Looking back at it, I think I did have a good work ethic and good practices. But I’m not sure I had the best body type for being a runner. It takes both. If you look at the best runners, they all have the same body types. They are all strong but also slender. A guy who has a wrestler’s body (more like mine), wouldn’t be that good as a runner.
But I tried my best and I think I did pretty good. At the meets I always placed near the top. As I remember, most of the time I took second place. It was so frustrating not to be able to win the race. But like I said, I just didn’t have the body type. That’s my excuse anyway.
I also went out for cross country and football.
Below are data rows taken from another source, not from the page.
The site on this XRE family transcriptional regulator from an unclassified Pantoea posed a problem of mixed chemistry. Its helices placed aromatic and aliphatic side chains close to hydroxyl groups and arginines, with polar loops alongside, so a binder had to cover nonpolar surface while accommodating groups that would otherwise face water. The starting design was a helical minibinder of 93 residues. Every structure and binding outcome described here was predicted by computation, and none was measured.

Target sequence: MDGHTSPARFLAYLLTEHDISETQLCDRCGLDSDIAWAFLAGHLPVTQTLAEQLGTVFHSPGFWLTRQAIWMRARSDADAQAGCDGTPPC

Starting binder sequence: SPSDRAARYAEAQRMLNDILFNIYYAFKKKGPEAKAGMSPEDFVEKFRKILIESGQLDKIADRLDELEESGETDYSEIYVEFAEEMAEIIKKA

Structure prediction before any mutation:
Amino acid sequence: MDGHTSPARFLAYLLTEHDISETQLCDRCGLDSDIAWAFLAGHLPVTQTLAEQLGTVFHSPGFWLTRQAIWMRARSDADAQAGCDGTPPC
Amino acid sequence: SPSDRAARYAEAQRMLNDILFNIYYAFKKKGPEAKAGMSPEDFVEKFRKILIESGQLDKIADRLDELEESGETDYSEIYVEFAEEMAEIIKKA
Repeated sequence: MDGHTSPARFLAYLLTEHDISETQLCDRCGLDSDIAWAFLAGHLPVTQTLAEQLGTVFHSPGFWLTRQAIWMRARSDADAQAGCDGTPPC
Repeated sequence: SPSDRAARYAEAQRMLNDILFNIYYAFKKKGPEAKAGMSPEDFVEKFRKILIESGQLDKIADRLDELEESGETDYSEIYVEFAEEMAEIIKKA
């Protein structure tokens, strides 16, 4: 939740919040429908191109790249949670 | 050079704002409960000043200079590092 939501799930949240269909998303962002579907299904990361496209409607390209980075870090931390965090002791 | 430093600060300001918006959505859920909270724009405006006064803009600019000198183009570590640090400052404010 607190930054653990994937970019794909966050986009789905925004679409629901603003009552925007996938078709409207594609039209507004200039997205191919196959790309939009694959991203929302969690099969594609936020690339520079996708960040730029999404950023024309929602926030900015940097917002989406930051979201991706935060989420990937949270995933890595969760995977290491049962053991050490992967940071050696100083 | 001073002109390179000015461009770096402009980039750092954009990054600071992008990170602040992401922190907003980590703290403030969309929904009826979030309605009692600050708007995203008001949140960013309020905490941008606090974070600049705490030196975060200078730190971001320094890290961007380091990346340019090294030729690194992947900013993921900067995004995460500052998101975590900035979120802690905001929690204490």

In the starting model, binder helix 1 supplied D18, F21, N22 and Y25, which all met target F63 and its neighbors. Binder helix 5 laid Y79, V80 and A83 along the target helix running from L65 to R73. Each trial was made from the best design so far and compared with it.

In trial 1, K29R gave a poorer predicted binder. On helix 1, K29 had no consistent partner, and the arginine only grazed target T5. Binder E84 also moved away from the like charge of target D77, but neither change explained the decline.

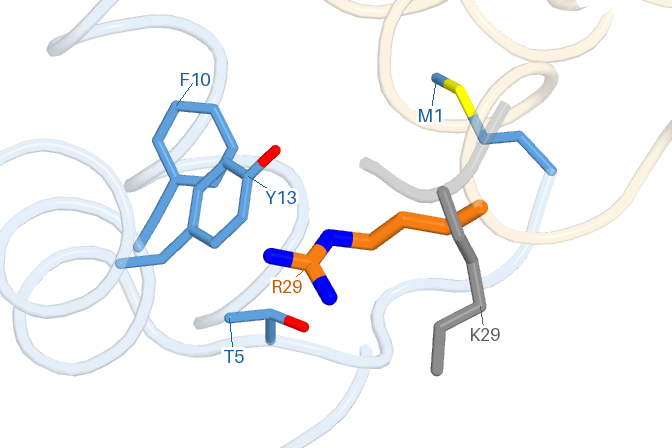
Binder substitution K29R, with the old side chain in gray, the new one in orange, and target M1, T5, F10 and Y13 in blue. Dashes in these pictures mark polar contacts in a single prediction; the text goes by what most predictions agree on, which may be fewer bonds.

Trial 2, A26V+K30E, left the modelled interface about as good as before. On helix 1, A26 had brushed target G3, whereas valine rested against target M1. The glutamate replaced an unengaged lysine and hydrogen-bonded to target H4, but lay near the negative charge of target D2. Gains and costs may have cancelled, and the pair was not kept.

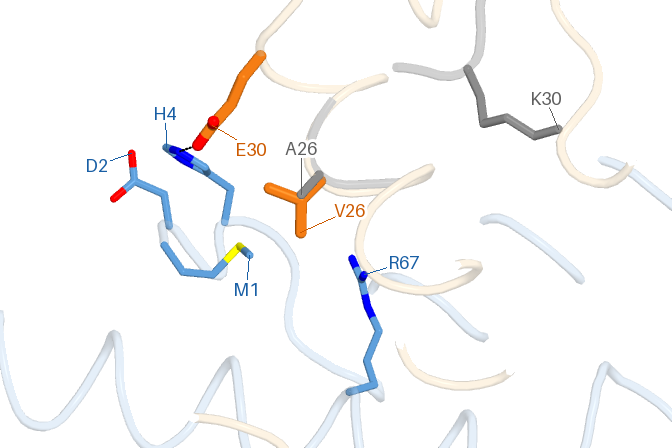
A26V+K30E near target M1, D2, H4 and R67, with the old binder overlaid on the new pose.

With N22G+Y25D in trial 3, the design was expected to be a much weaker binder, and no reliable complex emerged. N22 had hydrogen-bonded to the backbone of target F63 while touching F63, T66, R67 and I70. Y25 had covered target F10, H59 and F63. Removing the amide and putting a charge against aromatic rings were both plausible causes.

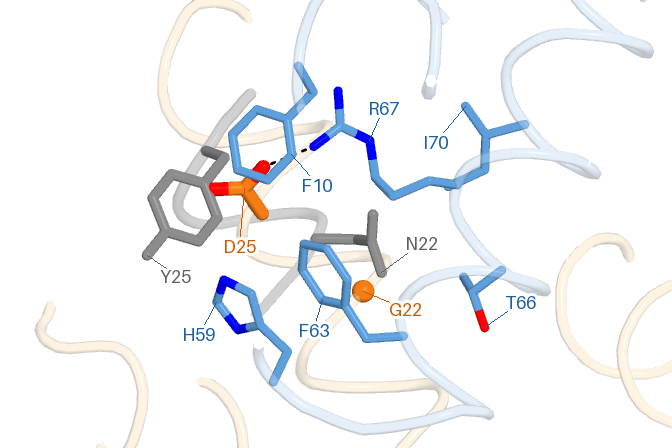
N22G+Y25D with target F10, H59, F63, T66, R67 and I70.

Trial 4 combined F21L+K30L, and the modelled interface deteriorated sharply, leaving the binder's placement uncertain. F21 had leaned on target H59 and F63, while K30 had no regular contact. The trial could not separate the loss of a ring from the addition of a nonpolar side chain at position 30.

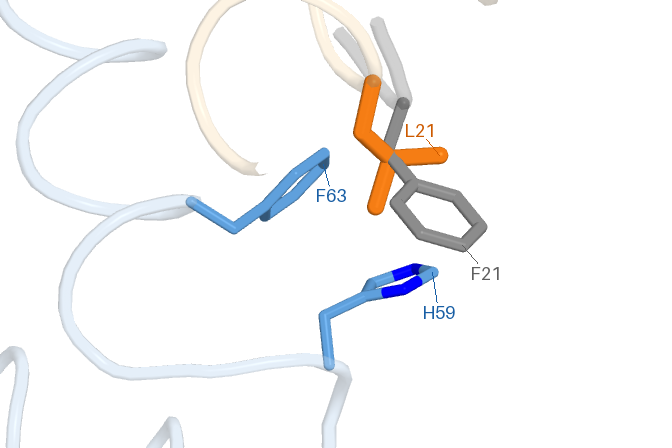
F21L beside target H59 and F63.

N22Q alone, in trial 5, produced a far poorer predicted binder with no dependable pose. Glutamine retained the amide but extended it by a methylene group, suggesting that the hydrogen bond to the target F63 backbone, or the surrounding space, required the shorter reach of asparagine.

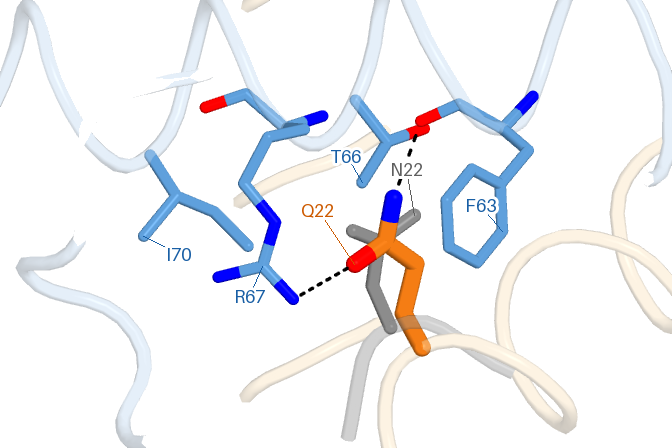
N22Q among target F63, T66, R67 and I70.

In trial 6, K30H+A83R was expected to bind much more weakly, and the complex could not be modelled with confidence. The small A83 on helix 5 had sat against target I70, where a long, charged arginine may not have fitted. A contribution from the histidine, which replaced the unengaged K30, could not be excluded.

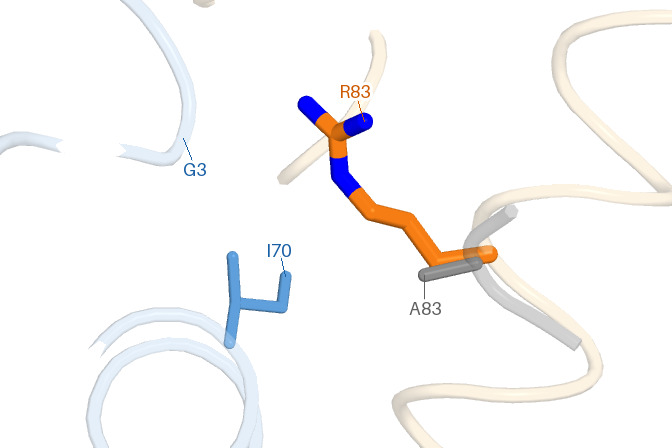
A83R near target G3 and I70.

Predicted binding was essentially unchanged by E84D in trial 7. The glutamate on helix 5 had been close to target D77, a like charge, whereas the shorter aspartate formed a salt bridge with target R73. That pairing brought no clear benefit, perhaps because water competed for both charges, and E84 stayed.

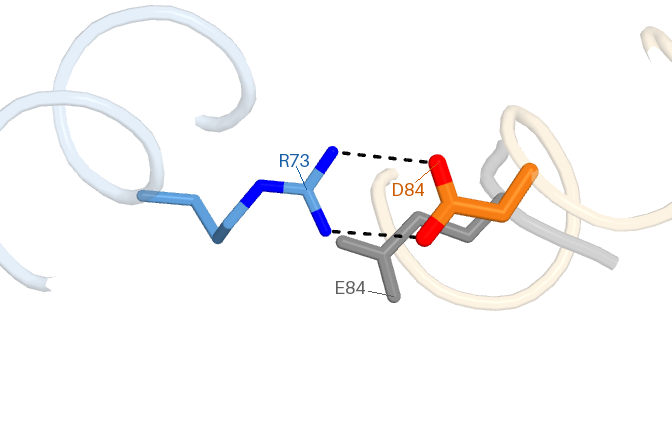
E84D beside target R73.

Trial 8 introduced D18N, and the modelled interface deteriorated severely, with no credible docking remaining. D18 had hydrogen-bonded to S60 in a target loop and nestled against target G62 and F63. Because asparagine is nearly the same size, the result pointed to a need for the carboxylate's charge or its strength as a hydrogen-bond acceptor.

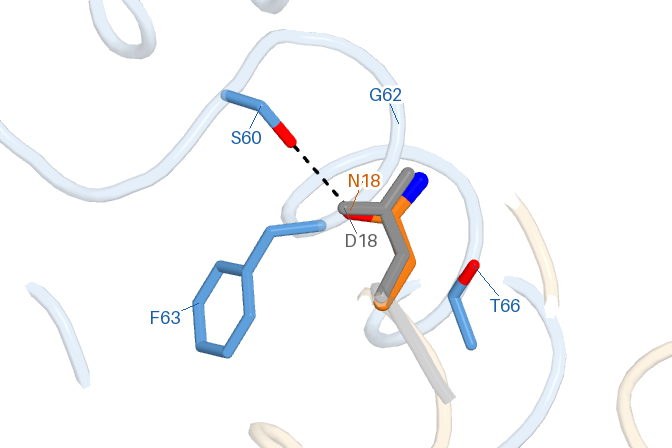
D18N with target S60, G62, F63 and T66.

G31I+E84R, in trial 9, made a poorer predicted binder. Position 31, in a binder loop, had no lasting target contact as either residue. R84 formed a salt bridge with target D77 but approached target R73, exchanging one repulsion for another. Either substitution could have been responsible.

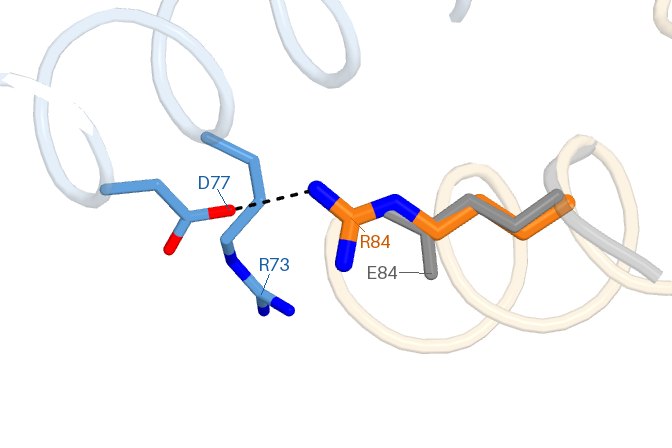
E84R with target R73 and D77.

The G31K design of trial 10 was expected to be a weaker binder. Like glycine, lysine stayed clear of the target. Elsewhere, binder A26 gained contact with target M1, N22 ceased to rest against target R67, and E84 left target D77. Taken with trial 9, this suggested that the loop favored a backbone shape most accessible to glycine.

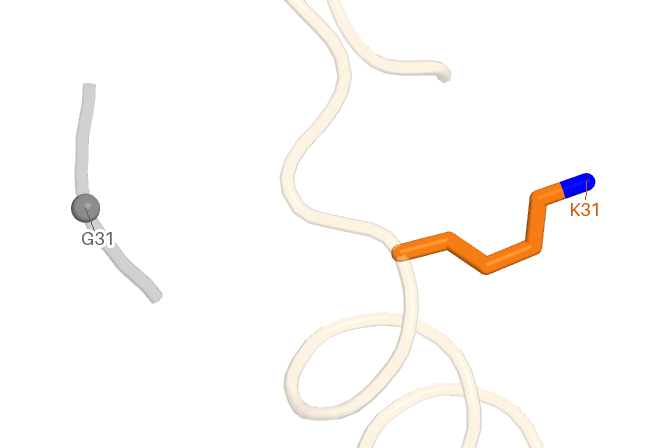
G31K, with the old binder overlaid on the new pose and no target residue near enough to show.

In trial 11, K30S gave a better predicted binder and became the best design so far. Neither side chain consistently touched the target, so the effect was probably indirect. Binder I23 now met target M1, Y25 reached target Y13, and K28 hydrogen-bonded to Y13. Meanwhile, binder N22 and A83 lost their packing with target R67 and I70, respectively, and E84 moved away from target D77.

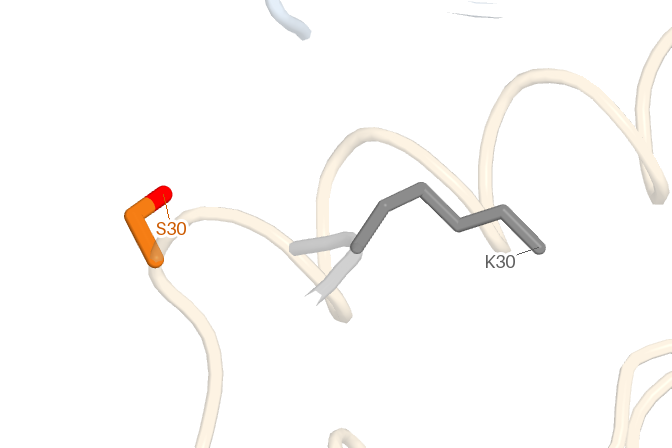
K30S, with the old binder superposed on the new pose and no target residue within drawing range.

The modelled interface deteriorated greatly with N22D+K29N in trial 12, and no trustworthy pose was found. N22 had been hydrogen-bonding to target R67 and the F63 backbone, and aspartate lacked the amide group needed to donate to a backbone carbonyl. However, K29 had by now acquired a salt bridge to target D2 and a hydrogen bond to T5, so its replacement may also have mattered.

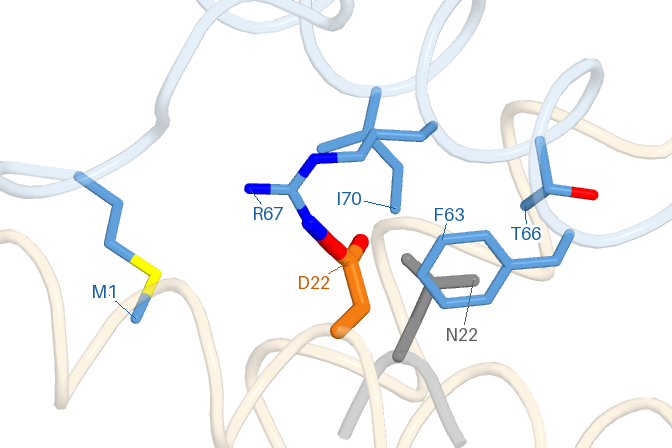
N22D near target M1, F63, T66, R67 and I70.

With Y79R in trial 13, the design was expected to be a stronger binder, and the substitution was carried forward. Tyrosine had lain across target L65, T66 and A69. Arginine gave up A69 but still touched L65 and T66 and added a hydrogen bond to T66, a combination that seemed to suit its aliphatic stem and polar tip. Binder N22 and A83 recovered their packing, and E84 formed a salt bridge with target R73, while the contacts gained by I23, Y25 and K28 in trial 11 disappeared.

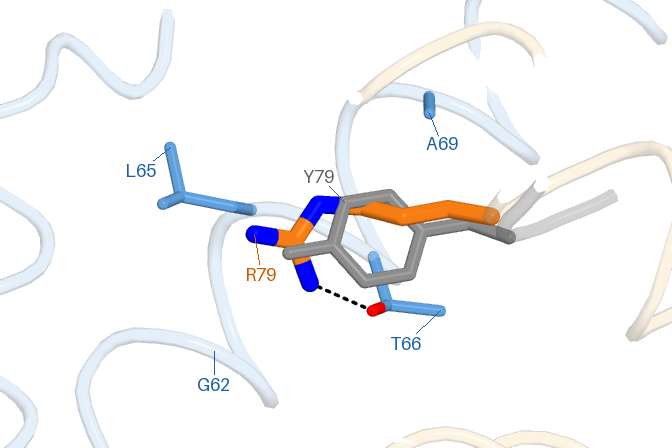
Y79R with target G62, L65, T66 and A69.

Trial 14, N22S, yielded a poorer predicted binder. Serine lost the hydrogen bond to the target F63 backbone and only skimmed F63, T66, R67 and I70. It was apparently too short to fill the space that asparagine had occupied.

I really liked football and was looking forward to it, but because of all the contact and shoulder injuries (bursitis and pinched nerves) I was forced to quit early. That was disappointing.
Cross country also went bad. I just wasn’t built for those very long runs. I could run around Lake of the Isles, which was about 2 ½ miles, but they wanted you to run twice that far. That wasn’t for me. I just didn’t have the body for it. Some guys have no trouble at all running long distances. God has given them that gift.